Eva, Markets are just where commerce happens and tend to be described, for the purpose of our discussion, in terms of what laws are in place, and whether or not they are subject to the use of force, fraud or theft as opposed to be free of those elements. So a free market is one where voluntary interactions rule the day. Where people are free to follow their choices and are not being subjected to threats of force, force, theft, or fraud. A market is free if it is structured such that the laws only prohibit the threat of force, force, theft or fraud. From that you can see that I do NOT believe that markets or free enterprise are a natural state of affairs. Freedom requires a very complex and difficult to maintain structure so that humans may interact in whatever way they want but without violating each other's rights. There is a balance point between not enough structure and too much structure which defines the appropriate structure to provide a state of liberty for a given society. Human "intervention" is required to eliminate whatever the 'natural state of affairs' might result in (anarchy, warring tribes, totalitarian regimes, National Socialist con game governments, Welfare states, etc.) These are natural in the sense that weed growing in a garden are a natural result of failed intervention by the gardener. We have to intervene in any and all bad or misguided attempts to violate rights if we are to protect rights. -------------- ...my view is that markets are ad hoc rig-ups that are chartered, organized, legislated and supervised by people of good intent.
Market is a word with a broad set of proper meanings. There is a stamp collectors market. Inside that, a collection of individuals might work to create a temporary market for a given product. But what we are discussing is related to the government's laws that effect the economic activities of those who are subject to the laws. I would disagree with the requirement that those actively involved are people of good intent. Markets can be effected by people of bad intent. But I'd also say that we are dealing with what exists based upon the legislation without regard to what the various participants intentions were. ------------- Without oversight, markets collapse into monoply.
This is where we totally disagree. A market with no oversight (ie., no anti-trust kind of regulation) - a free market - would kill each and every harmful monopoly soon after its creation. ------------ The moral choice that we, indeed, make is to devise human institutions that encourage the positive outcomes that free enterprise offers.

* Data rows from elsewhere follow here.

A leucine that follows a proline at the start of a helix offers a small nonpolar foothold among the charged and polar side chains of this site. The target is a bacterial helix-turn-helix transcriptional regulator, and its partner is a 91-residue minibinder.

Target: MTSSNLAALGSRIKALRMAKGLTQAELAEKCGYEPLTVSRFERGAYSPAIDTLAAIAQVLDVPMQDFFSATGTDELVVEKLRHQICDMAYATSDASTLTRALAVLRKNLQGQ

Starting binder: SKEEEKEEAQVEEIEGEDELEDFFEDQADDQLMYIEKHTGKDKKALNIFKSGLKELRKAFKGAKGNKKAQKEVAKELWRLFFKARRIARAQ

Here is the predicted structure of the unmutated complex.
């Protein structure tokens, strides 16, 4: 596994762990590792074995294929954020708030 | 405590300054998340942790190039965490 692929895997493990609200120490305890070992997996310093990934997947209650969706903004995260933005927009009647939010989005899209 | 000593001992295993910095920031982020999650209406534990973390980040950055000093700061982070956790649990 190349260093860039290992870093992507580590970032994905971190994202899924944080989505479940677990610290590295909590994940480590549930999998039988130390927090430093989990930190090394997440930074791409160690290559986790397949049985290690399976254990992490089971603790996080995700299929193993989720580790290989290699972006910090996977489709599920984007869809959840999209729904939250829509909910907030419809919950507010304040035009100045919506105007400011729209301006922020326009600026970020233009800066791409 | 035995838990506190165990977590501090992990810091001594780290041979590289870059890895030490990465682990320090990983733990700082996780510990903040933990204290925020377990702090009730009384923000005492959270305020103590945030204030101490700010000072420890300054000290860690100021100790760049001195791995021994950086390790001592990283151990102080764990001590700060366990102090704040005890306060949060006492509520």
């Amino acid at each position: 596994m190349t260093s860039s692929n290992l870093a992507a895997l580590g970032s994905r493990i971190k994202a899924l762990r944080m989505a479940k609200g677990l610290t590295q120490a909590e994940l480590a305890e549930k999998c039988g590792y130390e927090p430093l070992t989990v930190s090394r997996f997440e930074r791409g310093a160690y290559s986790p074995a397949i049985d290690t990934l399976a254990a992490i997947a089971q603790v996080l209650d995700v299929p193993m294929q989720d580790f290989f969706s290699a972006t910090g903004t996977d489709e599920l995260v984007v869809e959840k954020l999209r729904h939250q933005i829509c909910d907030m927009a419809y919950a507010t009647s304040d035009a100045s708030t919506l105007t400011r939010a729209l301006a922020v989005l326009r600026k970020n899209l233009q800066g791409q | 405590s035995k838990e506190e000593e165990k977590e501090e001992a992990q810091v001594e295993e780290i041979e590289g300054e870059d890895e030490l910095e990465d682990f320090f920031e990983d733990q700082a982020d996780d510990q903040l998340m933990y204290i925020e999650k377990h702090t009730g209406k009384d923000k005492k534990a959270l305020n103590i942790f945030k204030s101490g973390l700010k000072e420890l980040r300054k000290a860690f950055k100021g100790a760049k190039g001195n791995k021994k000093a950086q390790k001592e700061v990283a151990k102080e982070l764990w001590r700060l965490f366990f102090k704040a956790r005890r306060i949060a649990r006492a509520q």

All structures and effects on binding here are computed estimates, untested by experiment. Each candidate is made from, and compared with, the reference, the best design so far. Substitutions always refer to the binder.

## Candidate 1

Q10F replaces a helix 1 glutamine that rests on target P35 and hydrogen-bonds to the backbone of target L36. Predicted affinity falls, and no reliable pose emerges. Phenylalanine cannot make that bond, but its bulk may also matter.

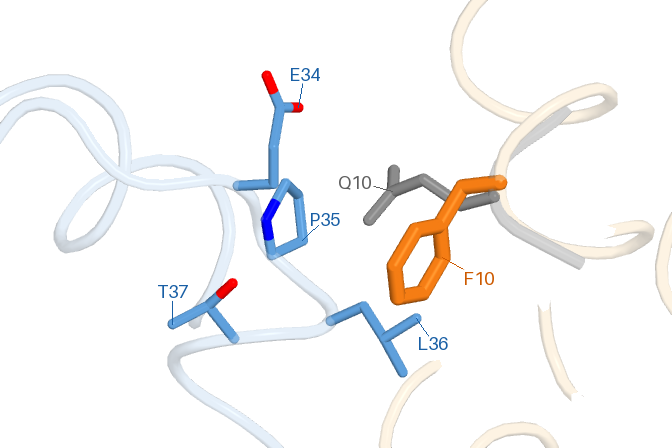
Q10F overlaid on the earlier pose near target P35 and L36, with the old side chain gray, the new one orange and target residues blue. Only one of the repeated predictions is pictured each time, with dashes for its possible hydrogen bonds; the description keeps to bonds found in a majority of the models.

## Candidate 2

That is a statement that, from my prospective, applies to the creation of a government limited to protecting individual rights, which means limited only to the elimination of the initiation of force, threat to use force, fraud and theft. And that is because when they are removed from the environment, then what is left is a universal, maximized freedom to choose for all individuals. And it could not mean that restricting the behaviors of some (that did not involve force, fraud or theft) because of some theory that it would benefit others. Our primary moral choice is to pursue our individual happiness. In a society, we recognize that individual rights protect our ability to pursue our happiness and are the one thing no one else has the right to violate.